What to produce | Return all the lines below exactly. Any picture among them is omitted.

Given information |
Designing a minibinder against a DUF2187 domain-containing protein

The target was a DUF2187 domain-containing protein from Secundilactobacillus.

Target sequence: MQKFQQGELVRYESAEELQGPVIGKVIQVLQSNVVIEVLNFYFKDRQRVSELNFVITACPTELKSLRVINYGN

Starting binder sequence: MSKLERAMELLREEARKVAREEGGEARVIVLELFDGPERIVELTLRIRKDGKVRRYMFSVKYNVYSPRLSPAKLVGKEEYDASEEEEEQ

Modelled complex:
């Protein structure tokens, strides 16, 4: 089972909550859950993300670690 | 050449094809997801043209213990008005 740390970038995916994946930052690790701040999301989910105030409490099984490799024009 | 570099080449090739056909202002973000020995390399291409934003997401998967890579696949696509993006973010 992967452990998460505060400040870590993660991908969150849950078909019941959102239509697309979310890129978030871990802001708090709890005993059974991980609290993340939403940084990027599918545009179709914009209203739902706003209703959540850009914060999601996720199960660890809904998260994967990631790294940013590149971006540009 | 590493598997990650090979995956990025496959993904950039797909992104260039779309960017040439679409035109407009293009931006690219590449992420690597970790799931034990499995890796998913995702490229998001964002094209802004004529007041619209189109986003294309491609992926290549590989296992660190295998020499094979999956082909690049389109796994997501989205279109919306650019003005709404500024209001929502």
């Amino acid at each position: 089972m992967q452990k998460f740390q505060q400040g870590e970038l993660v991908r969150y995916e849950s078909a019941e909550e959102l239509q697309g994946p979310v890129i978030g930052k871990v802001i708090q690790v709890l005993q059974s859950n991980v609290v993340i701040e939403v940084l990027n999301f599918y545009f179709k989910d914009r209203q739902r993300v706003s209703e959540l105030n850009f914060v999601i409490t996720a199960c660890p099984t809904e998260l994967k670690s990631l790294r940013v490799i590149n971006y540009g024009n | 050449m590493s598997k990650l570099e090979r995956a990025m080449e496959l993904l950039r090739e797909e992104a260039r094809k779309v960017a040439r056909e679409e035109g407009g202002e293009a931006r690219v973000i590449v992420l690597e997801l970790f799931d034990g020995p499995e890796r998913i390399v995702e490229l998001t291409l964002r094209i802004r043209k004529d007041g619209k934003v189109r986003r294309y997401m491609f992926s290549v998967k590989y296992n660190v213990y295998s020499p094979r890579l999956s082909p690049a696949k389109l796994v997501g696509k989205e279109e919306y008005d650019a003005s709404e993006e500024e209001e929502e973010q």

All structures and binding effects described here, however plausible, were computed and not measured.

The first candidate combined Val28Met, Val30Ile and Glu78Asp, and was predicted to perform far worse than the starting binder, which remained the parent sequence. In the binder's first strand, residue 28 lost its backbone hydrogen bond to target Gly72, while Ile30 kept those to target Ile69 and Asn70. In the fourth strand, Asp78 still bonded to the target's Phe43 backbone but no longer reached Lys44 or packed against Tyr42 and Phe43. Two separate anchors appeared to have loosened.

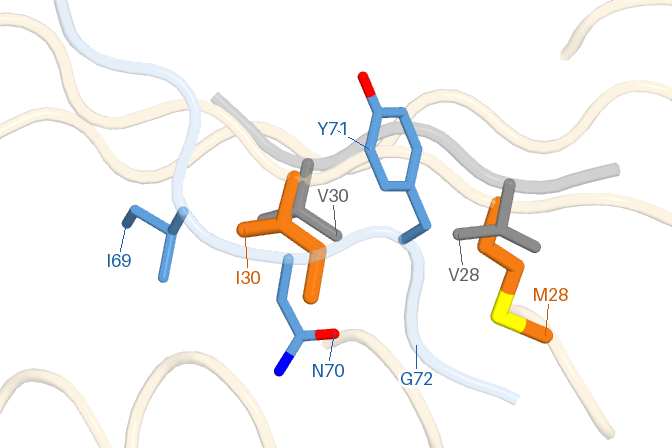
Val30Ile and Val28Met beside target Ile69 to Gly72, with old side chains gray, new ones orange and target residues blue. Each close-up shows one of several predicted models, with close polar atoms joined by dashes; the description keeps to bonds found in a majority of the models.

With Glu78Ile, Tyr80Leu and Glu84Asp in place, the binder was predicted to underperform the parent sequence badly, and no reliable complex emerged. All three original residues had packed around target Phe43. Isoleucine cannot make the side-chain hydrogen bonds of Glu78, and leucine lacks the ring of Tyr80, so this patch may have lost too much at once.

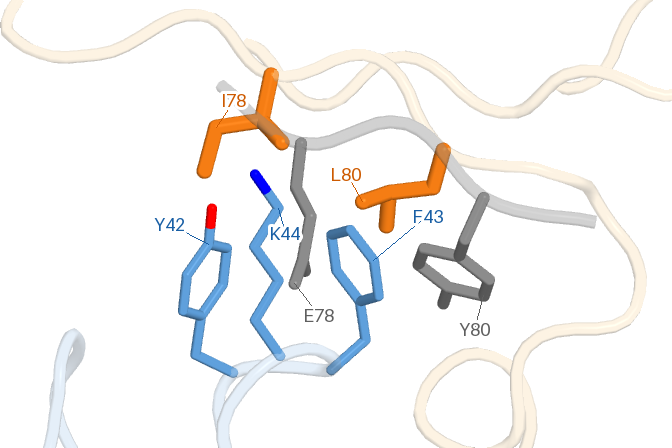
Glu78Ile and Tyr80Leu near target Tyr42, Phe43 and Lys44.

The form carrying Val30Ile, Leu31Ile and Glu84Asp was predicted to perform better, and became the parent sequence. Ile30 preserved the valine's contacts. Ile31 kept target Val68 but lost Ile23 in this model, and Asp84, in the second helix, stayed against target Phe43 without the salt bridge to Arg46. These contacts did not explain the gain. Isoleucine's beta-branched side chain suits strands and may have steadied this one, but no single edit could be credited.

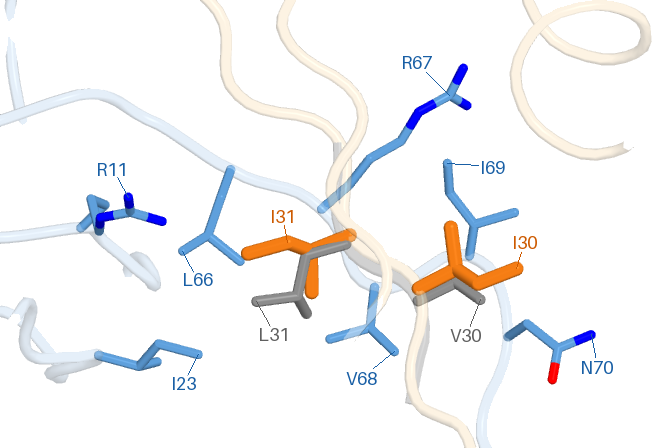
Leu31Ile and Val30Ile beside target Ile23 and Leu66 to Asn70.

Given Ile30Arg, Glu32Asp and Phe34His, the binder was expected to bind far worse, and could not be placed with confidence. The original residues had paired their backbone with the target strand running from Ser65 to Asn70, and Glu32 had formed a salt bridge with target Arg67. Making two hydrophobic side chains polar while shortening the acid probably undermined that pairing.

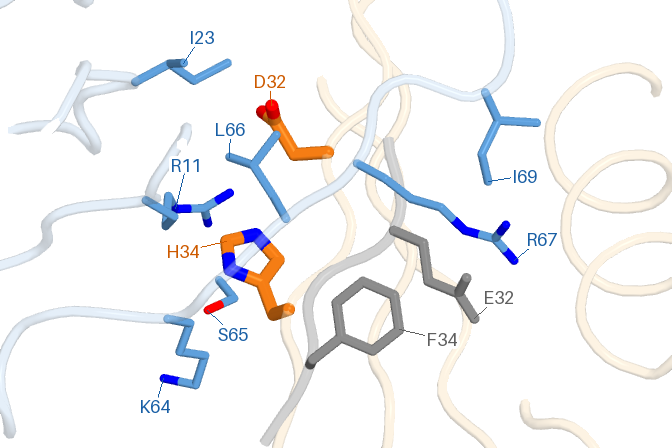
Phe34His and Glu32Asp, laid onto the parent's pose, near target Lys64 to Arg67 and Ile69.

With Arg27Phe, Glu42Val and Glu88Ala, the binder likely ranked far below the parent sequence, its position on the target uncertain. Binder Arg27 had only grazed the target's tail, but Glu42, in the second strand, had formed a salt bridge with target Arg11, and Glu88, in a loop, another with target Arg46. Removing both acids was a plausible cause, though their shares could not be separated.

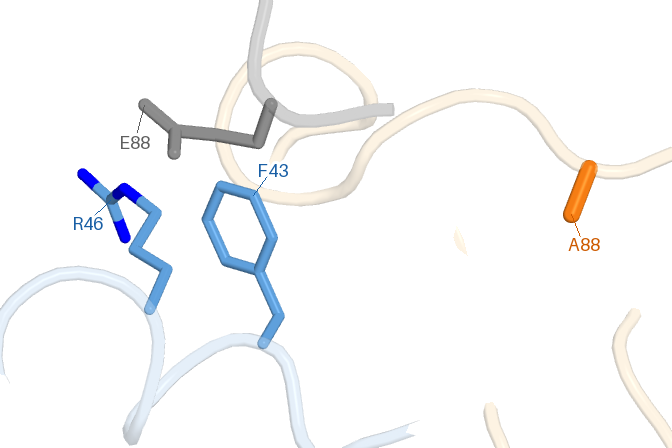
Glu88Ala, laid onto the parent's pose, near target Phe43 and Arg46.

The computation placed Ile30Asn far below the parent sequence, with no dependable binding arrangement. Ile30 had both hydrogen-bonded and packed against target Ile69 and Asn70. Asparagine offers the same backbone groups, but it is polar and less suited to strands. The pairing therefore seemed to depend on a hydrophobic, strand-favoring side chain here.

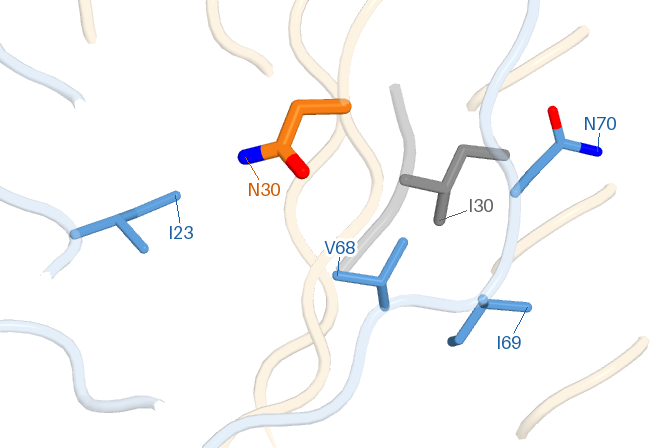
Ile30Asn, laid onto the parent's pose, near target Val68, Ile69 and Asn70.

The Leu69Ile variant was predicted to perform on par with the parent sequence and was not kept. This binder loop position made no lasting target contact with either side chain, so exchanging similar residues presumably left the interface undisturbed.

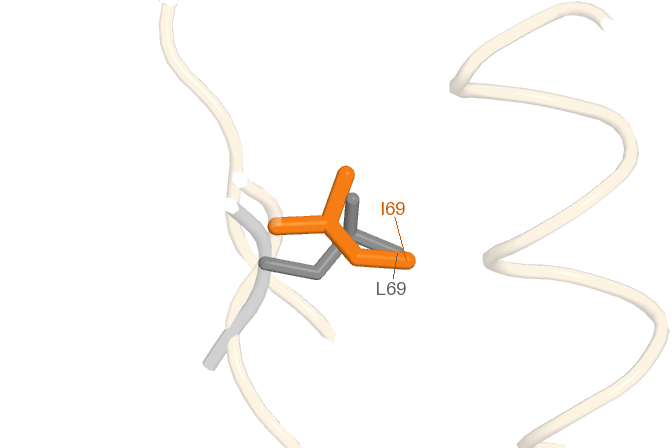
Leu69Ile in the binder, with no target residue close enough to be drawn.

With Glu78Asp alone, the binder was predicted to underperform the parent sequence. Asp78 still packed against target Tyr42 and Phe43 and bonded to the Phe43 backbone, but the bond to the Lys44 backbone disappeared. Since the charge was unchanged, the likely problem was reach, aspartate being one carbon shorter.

Response |
Designing a minibinder against a DUF2187 domain-containing protein

The target was a DUF2187 domain-containing protein from Secundilactobacillus.

Target sequence: MQKFQQGELVRYESAEELQGPVIGKVIQVLQSNVVIEVLNFYFKDRQRVSELNFVITACPTELKSLRVINYGN

Starting binder sequence: MSKLERAMELLREEARKVAREEGGEARVIVLELFDGPERIVELTLRIRKDGKVRRYMFSVKYNVYSPRLSPAKLVGKEEYDASEEEEEQ

Modelled complex:
């Protein structure tokens, strides 16, 4: 089972909550859950993300670690 | 050449094809997801043209213990008005 740390970038995916994946930052690790701040999301989910105030409490099984490799024009 | 570099080449090739056909202002973000020995390399291409934003997401998967890579696949696509993006973010 992967452990998460505060400040870590993660991908969150849950078909019941959102239509697309979310890129978030871990802001708090709890005993059974991980609290993340939403940084990027599918545009179709914009209203739902706003209703959540850009914060999601996720199960660890809904998260994967990631790294940013590149971006540009 | 590493598997990650090979995956990025496959993904950039797909992104260039779309960017040439679409035109407009293009931006690219590449992420690597970790799931034990499995890796998913995702490229998001964002094209802004004529007041619209189109986003294309491609992926290549590989296992660190295998020499094979999956082909690049389109796994997501989205279109919306650019003005709404500024209001929502």
């Amino acid at each position: 089972m992967q452990k998460f740390q505060q400040g870590e970038l993660v991908r969150y995916e849950s078909a019941e909550e959102l239509q697309g994946p979310v890129i978030g930052k871990v802001i708090q690790v709890l005993q059974s859950n991980v609290v993340i701040e939403v940084l990027n999301f599918y545009f179709k989910d914009r209203q739902r993300v706003s209703e959540l105030n850009f914060v999601i409490t996720a199960c660890p099984t809904e998260l994967k670690s990631l790294r940013v490799i590149n971006y540009g024009n | 050449m590493s598997k990650l570099e090979r995956a990025m080449e496959l993904l950039r090739e797909e992104a260039r094809k779309v960017a040439r056909e679409e035109g407009g202002e293009a931006r690219v973000i590449v992420l690597e997801l970790f799931d034990g020995p499995e890796r998913i390399v995702e490229l998001t291409l964002r094209i802004r043209k004529d007041g619209k934003v189109r986003r294309y997401m491609f992926s290549v998967k590989y296992n660190v213990y295998s020499p094979r890579l999956s082909p690049a696949k389109l796994v997501g696509k989205e279109e919306y008005d650019a003005s709404e993006e500024e209001e929502e973010q």

All structures and binding effects described here, however plausible, were computed and not measured.

The first candidate combined Val28Met, Val30Ile and Glu78Asp, and was predicted to perform far worse than the starting binder, which remained the parent sequence. In the binder's first strand, residue 28 lost its backbone hydrogen bond to target Gly72, while Ile30 kept those to target Ile69 and Asn70. In the fourth strand, Asp78 still bonded to the target's Phe43 backbone but no longer reached Lys44 or packed against Tyr42 and Phe43. Two separate anchors appeared to have loosened.

Val30Ile and Val28Met beside target Ile69 to Gly72, with old side chains gray, new ones orange and target residues blue. Each close-up shows one of several predicted models, with close polar atoms joined by dashes; the description keeps to bonds found in a majority of the models.

With Glu78Ile, Tyr80Leu and Glu84Asp in place, the binder was predicted to underperform the parent sequence badly, and no reliable complex emerged. All three original residues had packed around target Phe43. Isoleucine cannot make the side-chain hydrogen bonds of Glu78, and leucine lacks the ring of Tyr80, so this patch may have lost too much at once.

Glu78Ile and Tyr80Leu near target Tyr42, Phe43 and Lys44.

The form carrying Val30Ile, Leu31Ile and Glu84Asp was predicted to perform better, and became the parent sequence. Ile30 preserved the valine's contacts. Ile31 kept target Val68 but lost Ile23 in this model, and Asp84, in the second helix, stayed against target Phe43 without the salt bridge to Arg46. These contacts did not explain the gain. Isoleucine's beta-branched side chain suits strands and may have steadied this one, but no single edit could be credited.

Leu31Ile and Val30Ile beside target Ile23 and Leu66 to Asn70.

Given Ile30Arg, Glu32Asp and Phe34His, the binder was expected to bind far worse, and could not be placed with confidence. The original residues had paired their backbone with the target strand running from Ser65 to Asn70, and Glu32 had formed a salt bridge with target Arg67. Making two hydrophobic side chains polar while shortening the acid probably undermined that pairing.

Phe34His and Glu32Asp, laid onto the parent's pose, near target Lys64 to Arg67 and Ile69.

With Arg27Phe, Glu42Val and Glu88Ala, the binder likely ranked far below the parent sequence, its position on the target uncertain. Binder Arg27 had only grazed the target's tail, but Glu42, in the second strand, had formed a salt bridge with target Arg11, and Glu88, in a loop, another with target Arg46. Removing both acids was a plausible cause, though their shares could not be separated.

Glu88Ala, laid onto the parent's pose, near target Phe43 and Arg46.

The computation placed Ile30Asn far below the parent sequence, with no dependable binding arrangement. Ile30 had both hydrogen-bonded and packed against target Ile69 and Asn70. Asparagine offers the same backbone groups, but it is polar and less suited to strands. The pairing therefore seemed to depend on a hydrophobic, strand-favoring side chain here.

Ile30Asn, laid onto the parent's pose, near target Val68, Ile69 and Asn70.

The Leu69Ile variant was predicted to perform on par with the parent sequence and was not kept. This binder loop position made no lasting target contact with either side chain, so exchanging similar residues presumably left the interface undisturbed.

Leu69Ile in the binder, with no target residue close enough to be drawn.

With Glu78Asp alone, the binder was predicted to underperform the parent sequence. Asp78 still packed against target Tyr42 and Phe43 and bonded to the Phe43 backbone, but the bond to the Lys44 backbone disappeared. Since the charge was unchanged, the likely problem was reach, aspartate being one carbon shorter.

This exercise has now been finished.